Now, Lee and his colleagues have developed a technique, called ASA-PD (Advanced Sensing of Aggregates for Parkinson’s Disease), which uses ultra-sensitive fluorescence microscopy to detect and analyze millions of oligomers in post-mortem brain tissue. Since oligomers are so small, their signal is extremely weak. ASA-PD maximizes the signal while decreasing the background, dramatically boosting sensitivity to the point where individual alpha-synuclein oligomers can be observed and studied.
“This is the first time we’ve been able to look at oligomers directly in human brain tissue at this scale: it’s like being able to see stars in broad daylight,” said co-first author Dr Rebecca Andrews, who conducted the work when she was a postdoctoral researcher in Lee’s lab. “It opens new doors in Parkinson’s research.”
Uncovering the Earliest Markers of Disease
The team examined post-mortem brain tissue samples from people with Parkinson’s and compared them to healthy individuals of similar age. They found that oligomers exist in both healthy and Parkinson’s brains. The main difference between disease and healthy brains was the size of the oligomers, which were larger, brighter, and more numerous in disease samples, suggesting a direct link to the progression of Parkinson’s.
The team also discovered a subclass of oligomers that appeared only in Parkinson’s patients, which could be the earliest visible markers of the disease – potentially years before symptoms appear.
“This method doesn’t just give us a snapshot,” said Professor Lucien Weiss from Polytechnique Montréal, wo co-led the research. “It offers a whole atlas of protein changes across the brain and similar technologies could be applied to other neurodegenerative diseases like Alzheimer’s and Huntington’s.

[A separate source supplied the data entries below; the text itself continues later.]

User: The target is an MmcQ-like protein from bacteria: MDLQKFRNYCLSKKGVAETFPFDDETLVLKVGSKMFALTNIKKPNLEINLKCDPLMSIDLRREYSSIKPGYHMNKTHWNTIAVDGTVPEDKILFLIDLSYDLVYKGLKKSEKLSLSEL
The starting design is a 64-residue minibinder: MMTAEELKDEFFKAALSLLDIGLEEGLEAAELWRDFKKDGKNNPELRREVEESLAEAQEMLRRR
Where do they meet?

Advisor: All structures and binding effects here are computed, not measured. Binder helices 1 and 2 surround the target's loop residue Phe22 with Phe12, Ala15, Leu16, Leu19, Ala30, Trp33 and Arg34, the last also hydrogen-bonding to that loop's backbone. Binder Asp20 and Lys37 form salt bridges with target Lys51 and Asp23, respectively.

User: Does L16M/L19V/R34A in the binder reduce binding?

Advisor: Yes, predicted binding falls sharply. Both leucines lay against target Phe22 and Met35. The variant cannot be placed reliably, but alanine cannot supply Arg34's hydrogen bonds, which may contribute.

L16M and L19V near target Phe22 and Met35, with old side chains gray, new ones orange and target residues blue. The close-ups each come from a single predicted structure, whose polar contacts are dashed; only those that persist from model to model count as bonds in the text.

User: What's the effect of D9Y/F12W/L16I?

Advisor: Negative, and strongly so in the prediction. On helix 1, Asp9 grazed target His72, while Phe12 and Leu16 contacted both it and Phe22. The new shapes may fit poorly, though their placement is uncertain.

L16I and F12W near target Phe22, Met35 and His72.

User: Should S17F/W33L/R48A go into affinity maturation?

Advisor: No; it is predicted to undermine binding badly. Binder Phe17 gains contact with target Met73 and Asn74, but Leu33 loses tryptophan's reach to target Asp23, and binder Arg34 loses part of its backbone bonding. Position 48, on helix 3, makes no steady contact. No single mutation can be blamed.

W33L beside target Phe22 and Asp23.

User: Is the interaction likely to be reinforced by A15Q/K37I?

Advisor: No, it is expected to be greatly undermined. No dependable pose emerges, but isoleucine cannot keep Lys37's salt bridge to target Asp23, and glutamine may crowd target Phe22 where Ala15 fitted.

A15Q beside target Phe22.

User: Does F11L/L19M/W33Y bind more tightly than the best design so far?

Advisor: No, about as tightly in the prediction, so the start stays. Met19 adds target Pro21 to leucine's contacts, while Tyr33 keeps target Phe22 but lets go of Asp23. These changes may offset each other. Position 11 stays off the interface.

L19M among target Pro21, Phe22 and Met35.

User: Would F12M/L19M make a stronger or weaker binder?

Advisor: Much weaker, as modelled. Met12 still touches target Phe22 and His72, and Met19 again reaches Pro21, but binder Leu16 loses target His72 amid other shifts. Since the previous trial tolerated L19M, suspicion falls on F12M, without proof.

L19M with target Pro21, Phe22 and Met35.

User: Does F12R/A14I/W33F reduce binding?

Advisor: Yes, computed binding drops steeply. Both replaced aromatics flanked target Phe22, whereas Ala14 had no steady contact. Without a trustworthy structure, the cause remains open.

“Oligomers have been the needle in the haystack, but now that we know where those needles are, it could help us target specific cell types in certain regions of the brain.”
“The only real way to understand what is happening in human disease is to study the human brain directly, but because of the brain’s sheer complexity, this is very challenging,” said Professor Sonia Gandhi from The Francis Crick Institute, who co-led the research. “We hope that breaking through this technological barrier will allow us to understand why, where, and how protein clusters form and how this changes the brain environment and leads to disease.”
Reference: “Large-scale visualization of α-synuclein oligomers in Parkinson’s disease brain tissue” by Rebecca Andrews, Bin Fu, Christina E. Toomey, Jonathan C. Breiter, Joanne Lachica, Joseph S. Beckwith, Ru Tian, Emma E. Brock, Lisa-Maria Needham, Gregory J. Chant, Camille Loiseau, Angèle Deconfin, Kenza Baspin, Rebeka Popovic, James Evans, Yen Goh, Begüm Kurt, Lenart Senicar, Marisa Edmonds, Tim Bartels, Nora Bengoa-Vergniory, Peter J. Magill, Zane Jaunmuktane, Oliver J. Freeman, Benjamin J. M. Taylor, John Hardy, Tammaryn Lashley, Mina Ryten, Michele Vendruscolo, Nicholas W. Wood, Lucien E. Weiss, Sonia Gandhi and Steven F. Lee, 31 September 2025, Nature Biomedical Engineering.
DOI: 10.1038/s41551-025-01496-4
The research was supported in part by Aligning Science Across Parkinson’s (ASAP), the Michael J. Fox Foundation, and the Medical Research Council (MRC), part of UK Research and Innovation (UKRI). The researchers thank the patients, families and carers who donated tissue to brain banks to enable this work to happen.